Thursday, March 27, 2014
CNN: Appeals court upholds challenged parts of Texas abortion law, by Greg Botelho:
A federal appeals court on Thursday upheld parts of a Texas abortion law pertaining to hospital privileges for physicians who perform abortions and protocols for abortion-inducing drugs, a decision that drew starkly contrasting reactions on both sides of the debate.
A U.S. district court previously struck down those provisions in the Texas law, which were challenged in court by lawyers for Planned Parenthood.
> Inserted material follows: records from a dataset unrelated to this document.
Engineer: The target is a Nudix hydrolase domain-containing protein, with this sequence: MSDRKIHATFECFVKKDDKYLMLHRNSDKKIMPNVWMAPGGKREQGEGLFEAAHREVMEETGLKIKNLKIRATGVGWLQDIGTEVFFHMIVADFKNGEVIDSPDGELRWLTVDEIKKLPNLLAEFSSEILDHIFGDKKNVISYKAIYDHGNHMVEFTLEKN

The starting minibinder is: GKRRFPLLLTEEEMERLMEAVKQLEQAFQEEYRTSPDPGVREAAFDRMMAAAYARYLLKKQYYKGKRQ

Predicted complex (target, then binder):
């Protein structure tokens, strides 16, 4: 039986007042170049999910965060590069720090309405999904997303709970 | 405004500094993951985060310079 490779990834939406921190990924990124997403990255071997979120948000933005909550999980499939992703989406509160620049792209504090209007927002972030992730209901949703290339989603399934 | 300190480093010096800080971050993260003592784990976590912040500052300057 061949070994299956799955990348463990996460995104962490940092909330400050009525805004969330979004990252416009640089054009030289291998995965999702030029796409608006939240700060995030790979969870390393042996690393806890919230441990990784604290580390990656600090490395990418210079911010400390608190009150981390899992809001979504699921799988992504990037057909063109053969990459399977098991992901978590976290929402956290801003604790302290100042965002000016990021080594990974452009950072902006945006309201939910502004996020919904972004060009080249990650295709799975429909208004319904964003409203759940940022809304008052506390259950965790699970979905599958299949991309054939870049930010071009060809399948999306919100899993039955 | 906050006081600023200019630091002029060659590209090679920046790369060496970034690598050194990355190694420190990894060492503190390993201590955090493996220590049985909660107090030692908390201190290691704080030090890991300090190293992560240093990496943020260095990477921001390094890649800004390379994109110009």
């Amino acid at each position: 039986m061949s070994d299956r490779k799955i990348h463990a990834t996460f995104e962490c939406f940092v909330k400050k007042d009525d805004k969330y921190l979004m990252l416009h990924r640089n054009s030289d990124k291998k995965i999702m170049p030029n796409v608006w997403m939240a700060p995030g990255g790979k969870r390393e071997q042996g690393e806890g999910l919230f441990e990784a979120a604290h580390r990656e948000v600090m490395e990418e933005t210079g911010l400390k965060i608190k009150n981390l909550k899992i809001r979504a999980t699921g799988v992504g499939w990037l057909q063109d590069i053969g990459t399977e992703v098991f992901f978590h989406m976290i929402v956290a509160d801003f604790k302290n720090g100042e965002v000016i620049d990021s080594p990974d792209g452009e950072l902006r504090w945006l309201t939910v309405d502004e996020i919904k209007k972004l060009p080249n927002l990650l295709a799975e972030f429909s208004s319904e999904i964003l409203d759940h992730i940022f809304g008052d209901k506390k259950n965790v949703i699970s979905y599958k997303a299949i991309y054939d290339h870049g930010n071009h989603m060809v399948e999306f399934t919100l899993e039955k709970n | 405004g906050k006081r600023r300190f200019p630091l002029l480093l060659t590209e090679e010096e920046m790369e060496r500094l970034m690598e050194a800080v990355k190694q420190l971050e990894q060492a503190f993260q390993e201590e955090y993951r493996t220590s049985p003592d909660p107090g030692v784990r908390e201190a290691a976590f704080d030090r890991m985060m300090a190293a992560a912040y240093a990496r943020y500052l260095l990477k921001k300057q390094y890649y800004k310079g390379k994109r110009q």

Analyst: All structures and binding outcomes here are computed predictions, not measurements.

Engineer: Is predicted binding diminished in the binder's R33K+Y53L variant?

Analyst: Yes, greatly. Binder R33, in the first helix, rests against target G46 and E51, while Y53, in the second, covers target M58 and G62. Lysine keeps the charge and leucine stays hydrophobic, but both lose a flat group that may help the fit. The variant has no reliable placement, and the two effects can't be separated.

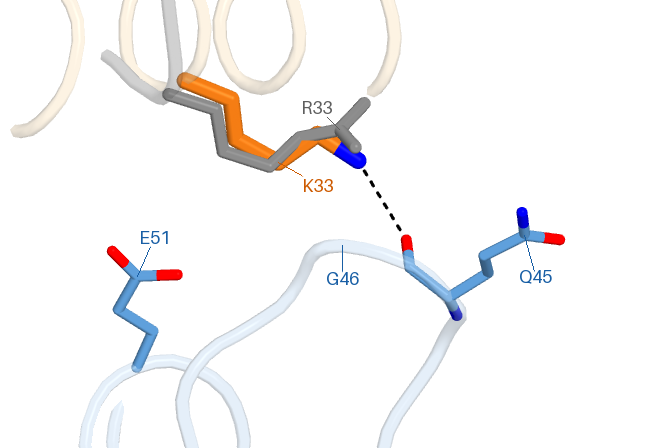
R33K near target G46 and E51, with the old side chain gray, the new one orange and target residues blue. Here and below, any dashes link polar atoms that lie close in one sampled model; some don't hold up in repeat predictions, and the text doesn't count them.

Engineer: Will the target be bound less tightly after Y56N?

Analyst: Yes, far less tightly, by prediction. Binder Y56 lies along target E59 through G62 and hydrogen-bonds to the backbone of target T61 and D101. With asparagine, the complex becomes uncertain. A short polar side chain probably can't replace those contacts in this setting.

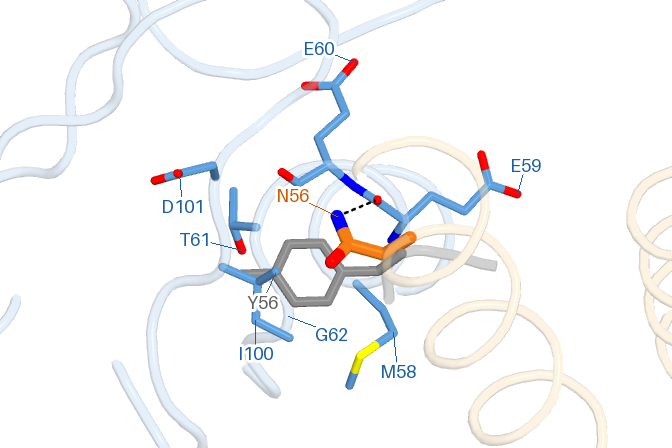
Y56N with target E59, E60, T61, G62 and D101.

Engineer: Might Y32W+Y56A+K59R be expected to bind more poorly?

But the 5th Circuit Appeals Court later issued a stay of that decision "pending appeal," meaning it would not go into effect.
The U.S. Supreme Court also weighed in, with a majority refusing to stop the law's implementation. . . .
Bloomberg: Texas Abortion Doctor Restriction Upheld by Appeals Court, by Margaret Cronin Fisk & Laurel Brubaker Calkins:
Texas can require abortion doctors to affiliate with local hospitals, although it can’t enforce the ban while doctors apply for those rights, an appeals court said, overturning a federal judge’s finding that the measure places an unconstitutional burden on women seeking to end pregnancies. . . .
“It is not the courts’ duty to second guess legislative fact-finding, ‘improve’ on, or ‘cleanse’ the legislative process by allowing relitigation of the facts that led to the passage of a law,” U.S. Circuit Judge Edith H. Jones wrote in a 34-page opinion stating the lower-court judge used the wrong legal standard in evaluating the restrictions. “Courts must presume that the law in question is valid” as long as it serves a “legitimate” state goal. . . .
The opinion is available here. I recently wrote a short piece for the Harvard Law Review Forum discussing recent litigation on admitting privileges laws, including the Fifth Circuit case, and its significance in fleshing out the meaning of the undue burden standard. It is available here.